Task: What lines below hold the string "first"? Copy them all.
==================================================
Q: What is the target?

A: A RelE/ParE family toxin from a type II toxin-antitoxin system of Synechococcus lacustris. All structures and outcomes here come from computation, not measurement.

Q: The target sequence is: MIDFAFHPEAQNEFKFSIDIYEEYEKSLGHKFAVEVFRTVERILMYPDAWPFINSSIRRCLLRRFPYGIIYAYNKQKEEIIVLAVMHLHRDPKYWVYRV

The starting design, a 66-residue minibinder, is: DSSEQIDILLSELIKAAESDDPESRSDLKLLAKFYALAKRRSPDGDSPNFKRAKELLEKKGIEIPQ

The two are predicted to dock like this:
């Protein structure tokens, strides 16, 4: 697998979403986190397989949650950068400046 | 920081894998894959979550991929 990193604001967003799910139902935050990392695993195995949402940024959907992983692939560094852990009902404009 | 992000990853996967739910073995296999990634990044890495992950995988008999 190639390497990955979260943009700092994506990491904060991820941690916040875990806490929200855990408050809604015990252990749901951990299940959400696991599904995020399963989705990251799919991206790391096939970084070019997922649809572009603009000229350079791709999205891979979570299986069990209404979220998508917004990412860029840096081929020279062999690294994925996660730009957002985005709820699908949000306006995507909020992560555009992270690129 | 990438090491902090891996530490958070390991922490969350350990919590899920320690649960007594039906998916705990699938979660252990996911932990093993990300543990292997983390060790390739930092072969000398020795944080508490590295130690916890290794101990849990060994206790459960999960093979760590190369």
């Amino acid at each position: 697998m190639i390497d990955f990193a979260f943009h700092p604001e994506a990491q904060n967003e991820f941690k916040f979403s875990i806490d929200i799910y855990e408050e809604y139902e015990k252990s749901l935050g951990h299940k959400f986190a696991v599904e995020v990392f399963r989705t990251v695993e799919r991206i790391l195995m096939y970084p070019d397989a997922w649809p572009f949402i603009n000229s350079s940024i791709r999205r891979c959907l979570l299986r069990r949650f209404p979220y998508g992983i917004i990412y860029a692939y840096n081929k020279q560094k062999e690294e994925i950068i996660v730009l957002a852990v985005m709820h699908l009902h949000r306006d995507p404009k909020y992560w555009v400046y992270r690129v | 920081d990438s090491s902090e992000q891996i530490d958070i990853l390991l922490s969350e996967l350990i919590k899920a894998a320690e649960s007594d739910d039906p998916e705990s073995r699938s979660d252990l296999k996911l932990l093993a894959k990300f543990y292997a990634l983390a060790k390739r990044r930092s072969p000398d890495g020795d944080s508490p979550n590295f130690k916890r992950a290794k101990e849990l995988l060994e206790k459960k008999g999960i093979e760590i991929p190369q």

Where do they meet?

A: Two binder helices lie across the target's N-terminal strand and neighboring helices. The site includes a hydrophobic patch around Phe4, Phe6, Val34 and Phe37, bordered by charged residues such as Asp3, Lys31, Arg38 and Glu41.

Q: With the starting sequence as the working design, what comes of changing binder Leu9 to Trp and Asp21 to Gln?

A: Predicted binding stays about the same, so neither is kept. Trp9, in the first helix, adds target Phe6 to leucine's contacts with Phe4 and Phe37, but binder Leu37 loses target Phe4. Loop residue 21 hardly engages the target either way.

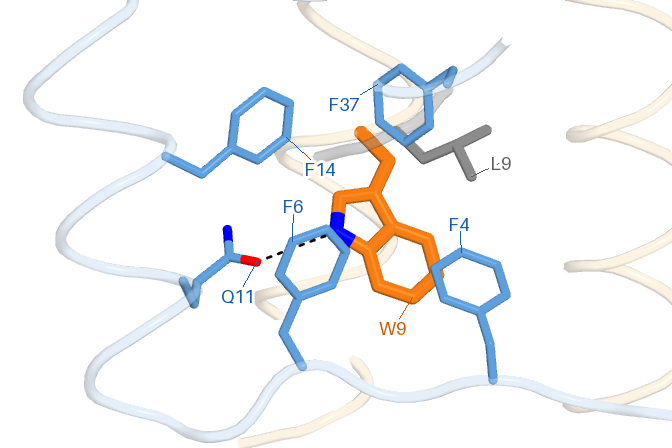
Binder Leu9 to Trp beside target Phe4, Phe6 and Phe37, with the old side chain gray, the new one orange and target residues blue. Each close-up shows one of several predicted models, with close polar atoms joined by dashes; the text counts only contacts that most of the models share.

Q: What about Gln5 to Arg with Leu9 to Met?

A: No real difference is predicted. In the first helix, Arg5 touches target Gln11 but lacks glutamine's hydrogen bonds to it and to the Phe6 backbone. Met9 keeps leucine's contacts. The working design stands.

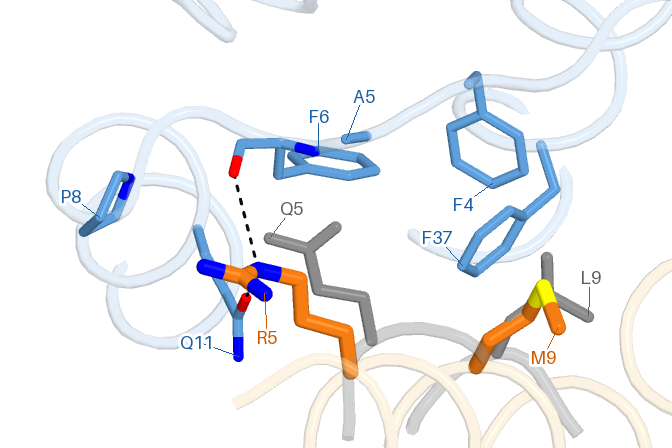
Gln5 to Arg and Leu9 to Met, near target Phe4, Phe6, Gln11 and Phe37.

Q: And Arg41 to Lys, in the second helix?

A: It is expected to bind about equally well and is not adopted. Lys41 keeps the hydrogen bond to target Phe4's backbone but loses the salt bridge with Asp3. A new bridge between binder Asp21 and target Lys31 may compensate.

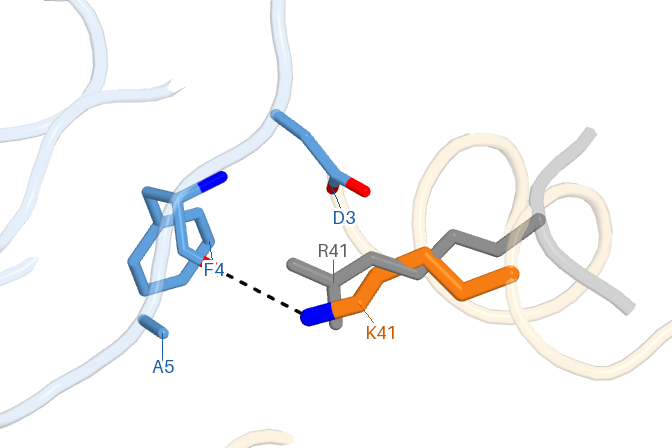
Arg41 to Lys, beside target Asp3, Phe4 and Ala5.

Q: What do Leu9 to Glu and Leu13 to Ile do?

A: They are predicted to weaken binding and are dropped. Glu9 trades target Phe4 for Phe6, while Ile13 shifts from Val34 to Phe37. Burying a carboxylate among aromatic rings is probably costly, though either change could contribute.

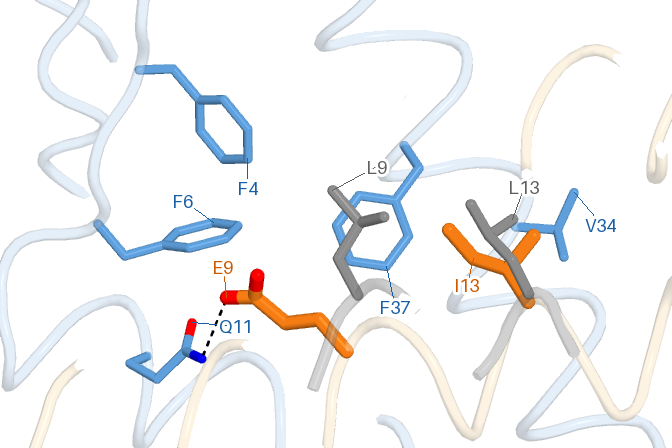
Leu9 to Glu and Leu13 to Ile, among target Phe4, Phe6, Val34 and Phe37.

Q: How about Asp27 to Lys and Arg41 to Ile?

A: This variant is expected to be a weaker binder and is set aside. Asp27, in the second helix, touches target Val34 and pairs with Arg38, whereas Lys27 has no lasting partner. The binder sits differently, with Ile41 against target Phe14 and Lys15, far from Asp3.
==================================================
Solved exercise:
A: Predicted binding stays about the same, so neither is kept. Trp9, in the first helix, adds target Phe6 to leucine's contacts with Phe4 and Phe37, but binder Leu37 loses target Phe4. Loop residue 21 hardly engages the target either way.
A: No real difference is predicted. In the first helix, Arg5 touches target Gln11 but lacks glutamine's hydrogen bonds to it and to the Phe6 backbone. Met9 keeps leucine's contacts. The working design stands.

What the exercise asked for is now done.